• WHAT THE TASK REQUIRES:
This exercise calls for the records to be returned exactly, with images removed.
═══ WORKING DATA
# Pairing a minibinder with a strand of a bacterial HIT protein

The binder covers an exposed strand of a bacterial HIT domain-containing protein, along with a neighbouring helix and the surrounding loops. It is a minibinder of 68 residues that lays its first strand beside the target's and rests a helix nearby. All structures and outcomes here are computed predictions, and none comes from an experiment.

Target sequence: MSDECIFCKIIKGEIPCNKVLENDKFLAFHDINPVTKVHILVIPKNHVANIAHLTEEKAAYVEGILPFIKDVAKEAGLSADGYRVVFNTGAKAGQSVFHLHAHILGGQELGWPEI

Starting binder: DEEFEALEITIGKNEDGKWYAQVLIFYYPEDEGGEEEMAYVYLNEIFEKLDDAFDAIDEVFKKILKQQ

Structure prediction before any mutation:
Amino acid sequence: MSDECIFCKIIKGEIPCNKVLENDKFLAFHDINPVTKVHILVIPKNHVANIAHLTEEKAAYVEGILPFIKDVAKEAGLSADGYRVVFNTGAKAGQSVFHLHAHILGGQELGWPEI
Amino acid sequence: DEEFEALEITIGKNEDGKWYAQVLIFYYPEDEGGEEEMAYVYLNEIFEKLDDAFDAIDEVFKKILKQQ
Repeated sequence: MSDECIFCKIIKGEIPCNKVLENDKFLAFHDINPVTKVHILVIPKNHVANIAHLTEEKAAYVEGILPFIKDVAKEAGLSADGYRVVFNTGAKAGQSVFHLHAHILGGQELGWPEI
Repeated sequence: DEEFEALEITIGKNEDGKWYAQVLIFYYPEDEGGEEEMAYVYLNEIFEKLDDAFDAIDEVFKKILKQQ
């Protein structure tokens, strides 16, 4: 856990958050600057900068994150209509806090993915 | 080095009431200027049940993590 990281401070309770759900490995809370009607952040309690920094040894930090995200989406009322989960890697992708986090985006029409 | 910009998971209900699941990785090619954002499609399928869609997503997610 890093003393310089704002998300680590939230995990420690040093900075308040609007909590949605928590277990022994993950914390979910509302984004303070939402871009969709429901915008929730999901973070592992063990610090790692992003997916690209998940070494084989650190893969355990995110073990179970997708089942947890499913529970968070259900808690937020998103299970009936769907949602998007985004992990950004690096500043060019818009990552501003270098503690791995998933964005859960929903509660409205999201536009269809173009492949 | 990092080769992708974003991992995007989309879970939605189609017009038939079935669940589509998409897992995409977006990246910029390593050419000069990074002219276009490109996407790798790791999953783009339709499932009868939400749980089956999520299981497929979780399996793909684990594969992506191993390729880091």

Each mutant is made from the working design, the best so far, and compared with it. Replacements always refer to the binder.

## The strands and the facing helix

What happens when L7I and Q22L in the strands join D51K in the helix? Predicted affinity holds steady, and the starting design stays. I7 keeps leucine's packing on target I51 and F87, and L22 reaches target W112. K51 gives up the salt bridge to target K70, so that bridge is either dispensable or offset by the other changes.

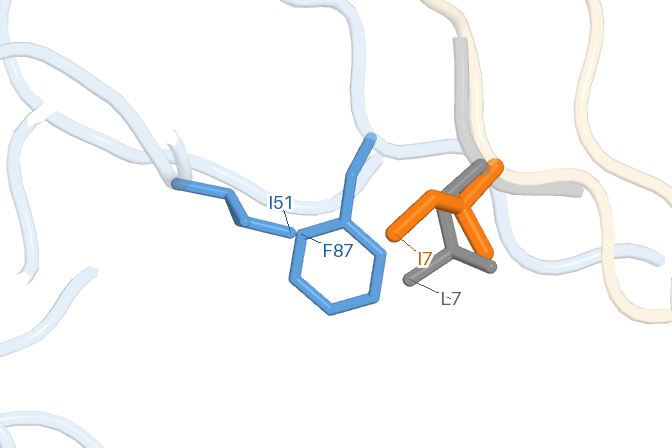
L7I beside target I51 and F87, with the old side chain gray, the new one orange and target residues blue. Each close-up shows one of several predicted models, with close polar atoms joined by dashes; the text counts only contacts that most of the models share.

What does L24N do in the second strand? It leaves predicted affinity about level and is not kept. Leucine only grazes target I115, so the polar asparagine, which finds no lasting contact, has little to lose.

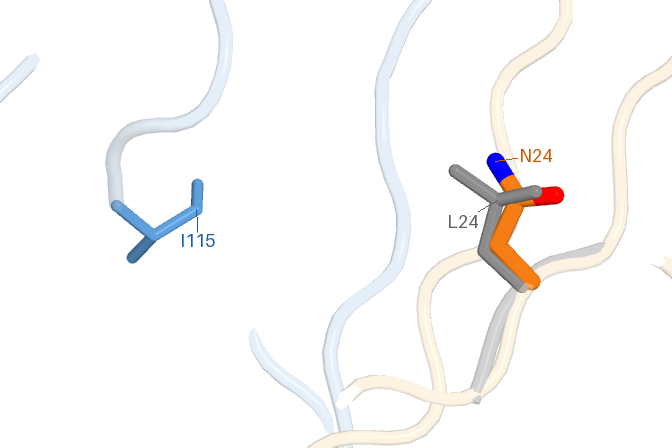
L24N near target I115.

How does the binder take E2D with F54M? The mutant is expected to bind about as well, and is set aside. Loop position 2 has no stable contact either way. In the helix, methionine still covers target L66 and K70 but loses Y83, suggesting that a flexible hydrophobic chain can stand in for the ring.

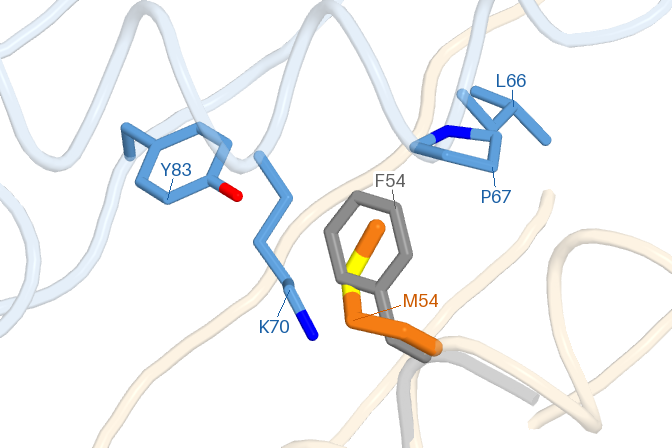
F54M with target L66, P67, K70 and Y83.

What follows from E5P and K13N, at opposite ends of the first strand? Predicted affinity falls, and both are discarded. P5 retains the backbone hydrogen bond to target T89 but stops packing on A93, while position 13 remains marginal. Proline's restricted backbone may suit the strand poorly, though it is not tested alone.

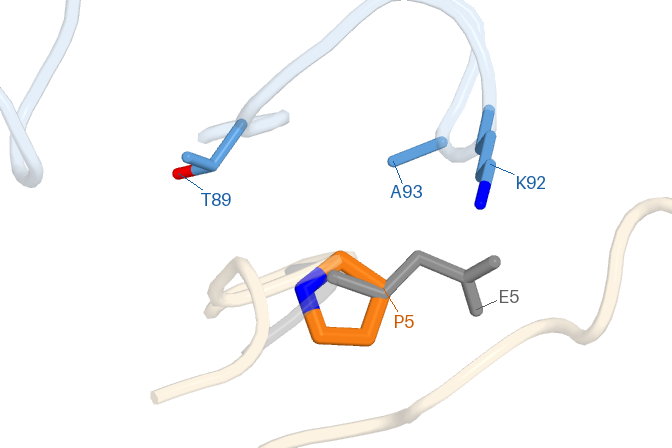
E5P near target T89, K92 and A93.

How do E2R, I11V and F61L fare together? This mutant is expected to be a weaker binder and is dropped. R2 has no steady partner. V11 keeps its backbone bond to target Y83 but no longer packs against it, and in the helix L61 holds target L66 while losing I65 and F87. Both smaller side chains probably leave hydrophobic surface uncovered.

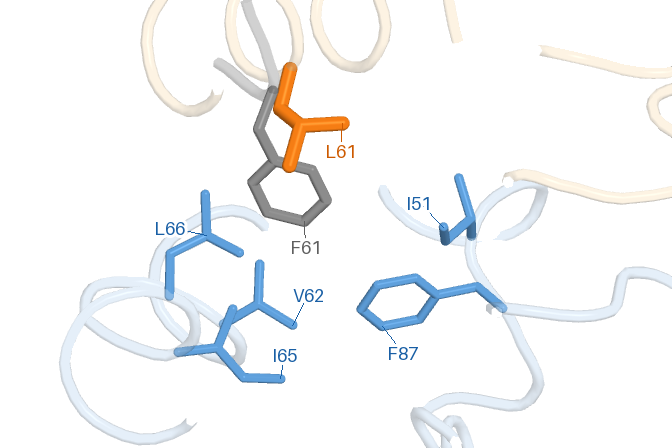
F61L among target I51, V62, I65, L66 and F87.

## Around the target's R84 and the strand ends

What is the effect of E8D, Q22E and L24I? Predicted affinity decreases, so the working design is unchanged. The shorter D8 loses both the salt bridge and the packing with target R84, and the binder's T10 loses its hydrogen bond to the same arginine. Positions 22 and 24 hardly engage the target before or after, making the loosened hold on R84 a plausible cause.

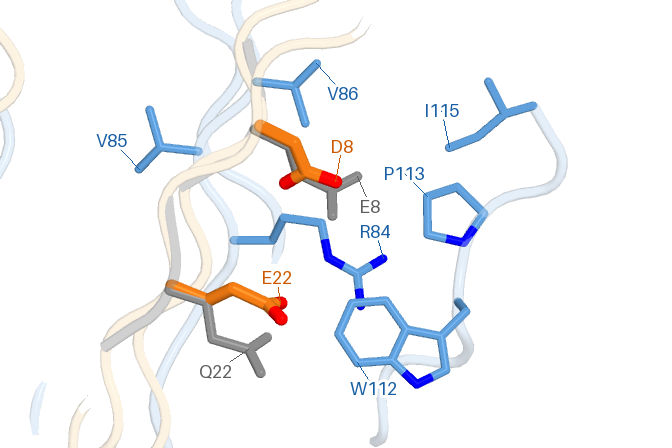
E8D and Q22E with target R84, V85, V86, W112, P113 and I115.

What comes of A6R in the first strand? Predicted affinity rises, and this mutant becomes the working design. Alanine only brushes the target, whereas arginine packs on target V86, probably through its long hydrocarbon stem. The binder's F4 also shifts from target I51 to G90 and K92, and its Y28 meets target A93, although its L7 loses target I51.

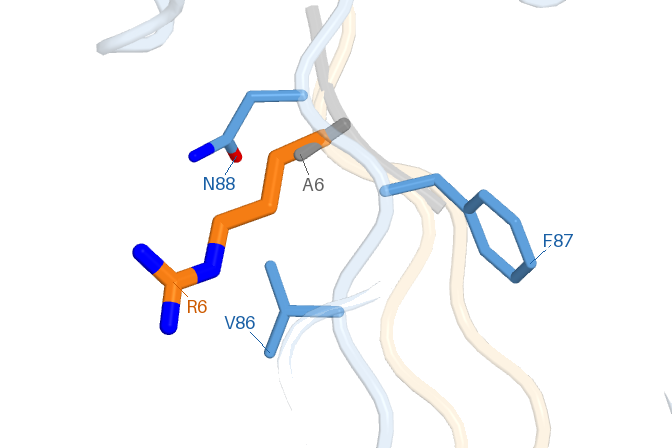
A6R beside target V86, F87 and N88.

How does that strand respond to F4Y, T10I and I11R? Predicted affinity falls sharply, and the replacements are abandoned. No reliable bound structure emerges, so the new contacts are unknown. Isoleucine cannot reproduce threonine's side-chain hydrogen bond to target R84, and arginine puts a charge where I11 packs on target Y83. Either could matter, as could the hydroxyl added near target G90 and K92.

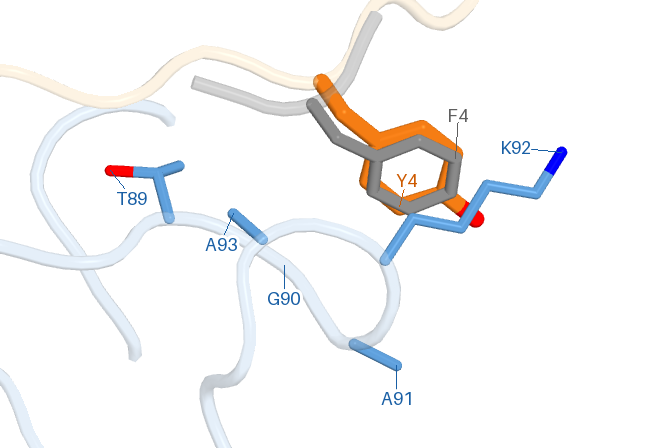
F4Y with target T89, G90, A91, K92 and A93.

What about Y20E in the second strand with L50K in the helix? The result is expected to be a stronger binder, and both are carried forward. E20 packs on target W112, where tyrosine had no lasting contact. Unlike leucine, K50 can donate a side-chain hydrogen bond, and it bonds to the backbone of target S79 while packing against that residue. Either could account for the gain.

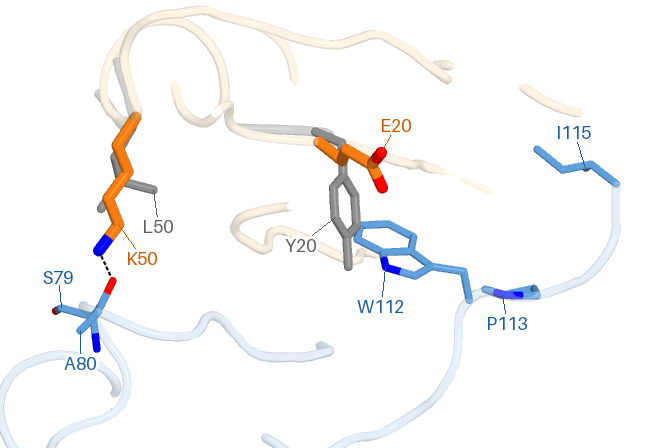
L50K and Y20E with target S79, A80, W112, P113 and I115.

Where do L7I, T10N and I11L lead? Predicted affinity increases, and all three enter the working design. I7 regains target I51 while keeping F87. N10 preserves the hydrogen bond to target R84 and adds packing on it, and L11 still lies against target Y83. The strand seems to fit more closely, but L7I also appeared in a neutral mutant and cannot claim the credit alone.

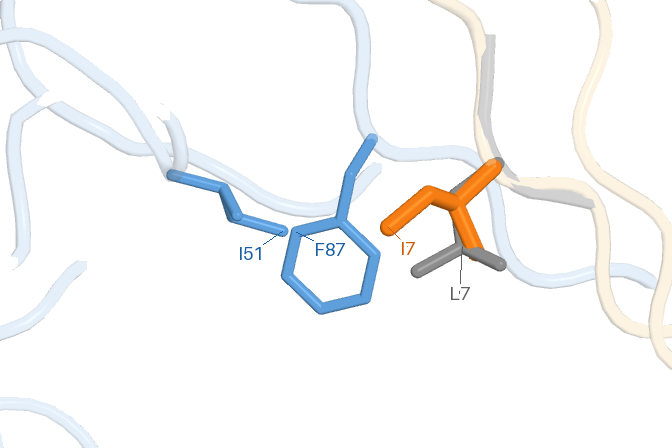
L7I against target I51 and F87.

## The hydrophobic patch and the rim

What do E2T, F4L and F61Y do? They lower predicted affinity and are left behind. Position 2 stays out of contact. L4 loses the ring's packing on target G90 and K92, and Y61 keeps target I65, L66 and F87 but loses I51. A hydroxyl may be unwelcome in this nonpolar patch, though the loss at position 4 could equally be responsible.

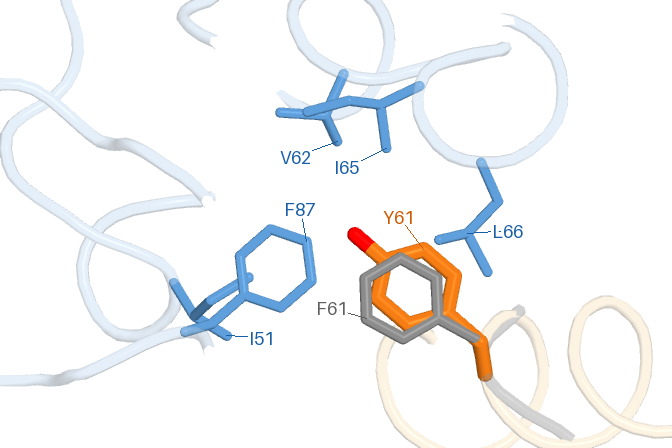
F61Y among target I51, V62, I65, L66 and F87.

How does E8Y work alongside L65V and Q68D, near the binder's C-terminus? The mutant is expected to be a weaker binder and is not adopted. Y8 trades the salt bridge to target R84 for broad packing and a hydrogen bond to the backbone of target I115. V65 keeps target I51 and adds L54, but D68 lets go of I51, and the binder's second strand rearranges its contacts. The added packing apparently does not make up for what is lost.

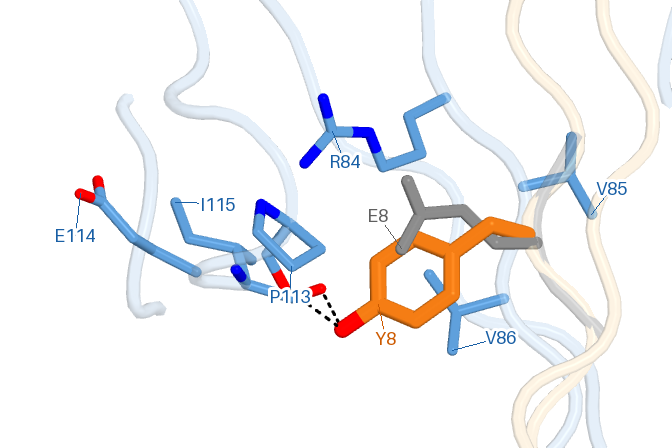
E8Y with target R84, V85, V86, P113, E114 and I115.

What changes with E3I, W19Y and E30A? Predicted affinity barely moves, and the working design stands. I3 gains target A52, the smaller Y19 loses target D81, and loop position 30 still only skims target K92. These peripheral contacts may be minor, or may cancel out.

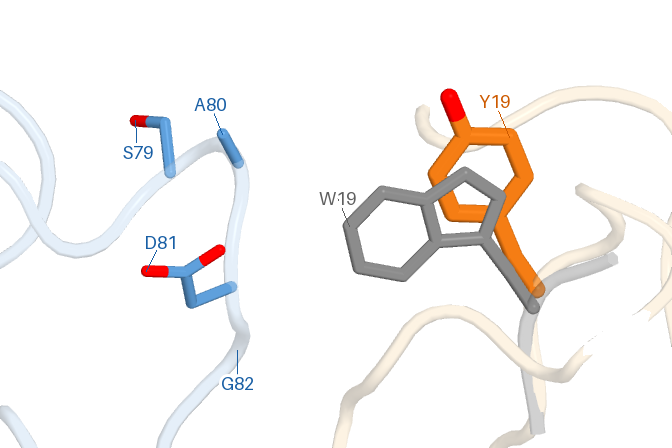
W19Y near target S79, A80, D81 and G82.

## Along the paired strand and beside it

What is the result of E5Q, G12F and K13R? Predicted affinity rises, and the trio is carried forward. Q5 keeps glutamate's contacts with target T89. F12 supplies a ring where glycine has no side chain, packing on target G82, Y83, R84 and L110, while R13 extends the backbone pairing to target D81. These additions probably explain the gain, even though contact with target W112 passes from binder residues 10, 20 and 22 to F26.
══════
• ANSWER BOX:
# Pairing a minibinder with a strand of a bacterial HIT protein

The binder covers an exposed strand of a bacterial HIT domain-containing protein, along with a neighbouring helix and the surrounding loops. It is a minibinder of 68 residues that lays its first strand beside the target's and rests a helix nearby. All structures and outcomes here are computed predictions, and none comes from an experiment.

Target sequence: MSDECIFCKIIKGEIPCNKVLENDKFLAFHDINPVTKVHILVIPKNHVANIAHLTEEKAAYVEGILPFIKDVAKEAGLSADGYRVVFNTGAKAGQSVFHLHAHILGGQELGWPEI

Starting binder: DEEFEALEITIGKNEDGKWYAQVLIFYYPEDEGGEEEMAYVYLNEIFEKLDDAFDAIDEVFKKILKQQ

Structure prediction before any mutation:
Amino acid sequence: MSDECIFCKIIKGEIPCNKVLENDKFLAFHDINPVTKVHILVIPKNHVANIAHLTEEKAAYVEGILPFIKDVAKEAGLSADGYRVVFNTGAKAGQSVFHLHAHILGGQELGWPEI
Amino acid sequence: DEEFEALEITIGKNEDGKWYAQVLIFYYPEDEGGEEEMAYVYLNEIFEKLDDAFDAIDEVFKKILKQQ
Repeated sequence: MSDECIFCKIIKGEIPCNKVLENDKFLAFHDINPVTKVHILVIPKNHVANIAHLTEEKAAYVEGILPFIKDVAKEAGLSADGYRVVFNTGAKAGQSVFHLHAHILGGQELGWPEI
Repeated sequence: DEEFEALEITIGKNEDGKWYAQVLIFYYPEDEGGEEEMAYVYLNEIFEKLDDAFDAIDEVFKKILKQQ
């Protein structure tokens, strides 16, 4: 856990958050600057900068994150209509806090993915 | 080095009431200027049940993590 990281401070309770759900490995809370009607952040309690920094040894930090995200989406009322989960890697992708986090985006029409 | 910009998971209900699941990785090619954002499609399928869609997503997610 890093003393310089704002998300680590939230995990420690040093900075308040609007909590949605928590277990022994993950914390979910509302984004303070939402871009969709429901915008929730999901973070592992063990610090790692992003997916690209998940070494084989650190893969355990995110073990179970997708089942947890499913529970968070259900808690937020998103299970009936769907949602998007985004992990950004690096500043060019818009990552501003270098503690791995998933964005859960929903509660409205999201536009269809173009492949 | 990092080769992708974003991992995007989309879970939605189609017009038939079935669940589509998409897992995409977006990246910029390593050419000069990074002219276009490109996407790798790791999953783009339709499932009868939400749980089956999520299981497929979780399996793909684990594969992506191993390729880091």

Each mutant is made from the working design, the best so far, and compared with it. Replacements always refer to the binder.

## The strands and the facing helix

What happens when L7I and Q22L in the strands join D51K in the helix? Predicted affinity holds steady, and the starting design stays. I7 keeps leucine's packing on target I51 and F87, and L22 reaches target W112. K51 gives up the salt bridge to target K70, so that bridge is either dispensable or offset by the other changes.

L7I beside target I51 and F87, with the old side chain gray, the new one orange and target residues blue. Each close-up shows one of several predicted models, with close polar atoms joined by dashes; the text counts only contacts that most of the models share.

What does L24N do in the second strand? It leaves predicted affinity about level and is not kept. Leucine only grazes target I115, so the polar asparagine, which finds no lasting contact, has little to lose.

L24N near target I115.

How does the binder take E2D with F54M? The mutant is expected to bind about as well, and is set aside. Loop position 2 has no stable contact either way. In the helix, methionine still covers target L66 and K70 but loses Y83, suggesting that a flexible hydrophobic chain can stand in for the ring.

F54M with target L66, P67, K70 and Y83.

What follows from E5P and K13N, at opposite ends of the first strand? Predicted affinity falls, and both are discarded. P5 retains the backbone hydrogen bond to target T89 but stops packing on A93, while position 13 remains marginal. Proline's restricted backbone may suit the strand poorly, though it is not tested alone.

E5P near target T89, K92 and A93.

How do E2R, I11V and F61L fare together? This mutant is expected to be a weaker binder and is dropped. R2 has no steady partner. V11 keeps its backbone bond to target Y83 but no longer packs against it, and in the helix L61 holds target L66 while losing I65 and F87. Both smaller side chains probably leave hydrophobic surface uncovered.

F61L among target I51, V62, I65, L66 and F87.

## Around the target's R84 and the strand ends

What is the effect of E8D, Q22E and L24I? Predicted affinity decreases, so the working design is unchanged. The shorter D8 loses both the salt bridge and the packing with target R84, and the binder's T10 loses its hydrogen bond to the same arginine. Positions 22 and 24 hardly engage the target before or after, making the loosened hold on R84 a plausible cause.

E8D and Q22E with target R84, V85, V86, W112, P113 and I115.

What comes of A6R in the first strand? Predicted affinity rises, and this mutant becomes the working design. Alanine only brushes the target, whereas arginine packs on target V86, probably through its long hydrocarbon stem. The binder's F4 also shifts from target I51 to G90 and K92, and its Y28 meets target A93, although its L7 loses target I51.

A6R beside target V86, F87 and N88.

How does that strand respond to F4Y, T10I and I11R? Predicted affinity falls sharply, and the replacements are abandoned. No reliable bound structure emerges, so the new contacts are unknown. Isoleucine cannot reproduce threonine's side-chain hydrogen bond to target R84, and arginine puts a charge where I11 packs on target Y83. Either could matter, as could the hydroxyl added near target G90 and K92.

F4Y with target T89, G90, A91, K92 and A93.

What about Y20E in the second strand with L50K in the helix? The result is expected to be a stronger binder, and both are carried forward. E20 packs on target W112, where tyrosine had no lasting contact. Unlike leucine, K50 can donate a side-chain hydrogen bond, and it bonds to the backbone of target S79 while packing against that residue. Either could account for the gain.

L50K and Y20E with target S79, A80, W112, P113 and I115.

Where do L7I, T10N and I11L lead? Predicted affinity increases, and all three enter the working design. I7 regains target I51 while keeping F87. N10 preserves the hydrogen bond to target R84 and adds packing on it, and L11 still lies against target Y83. The strand seems to fit more closely, but L7I also appeared in a neutral mutant and cannot claim the credit alone.

L7I against target I51 and F87.

## The hydrophobic patch and the rim

What do E2T, F4L and F61Y do? They lower predicted affinity and are left behind. Position 2 stays out of contact. L4 loses the ring's packing on target G90 and K92, and Y61 keeps target I65, L66 and F87 but loses I51. A hydroxyl may be unwelcome in this nonpolar patch, though the loss at position 4 could equally be responsible.

F61Y among target I51, V62, I65, L66 and F87.

How does E8Y work alongside L65V and Q68D, near the binder's C-terminus? The mutant is expected to be a weaker binder and is not adopted. Y8 trades the salt bridge to target R84 for broad packing and a hydrogen bond to the backbone of target I115. V65 keeps target I51 and adds L54, but D68 lets go of I51, and the binder's second strand rearranges its contacts. The added packing apparently does not make up for what is lost.

E8Y with target R84, V85, V86, P113, E114 and I115.

What changes with E3I, W19Y and E30A? Predicted affinity barely moves, and the working design stands. I3 gains target A52, the smaller Y19 loses target D81, and loop position 30 still only skims target K92. These peripheral contacts may be minor, or may cancel out.

W19Y near target S79, A80, D81 and G82.

## Along the paired strand and beside it

What is the result of E5Q, G12F and K13R? Predicted affinity rises, and the trio is carried forward. Q5 keeps glutamate's contacts with target T89. F12 supplies a ring where glycine has no side chain, packing on target G82, Y83, R84 and L110, while R13 extends the backbone pairing to target D81. These additions probably explain the gain, even though contact with target W112 passes from binder residues 10, 20 and 22 to F26.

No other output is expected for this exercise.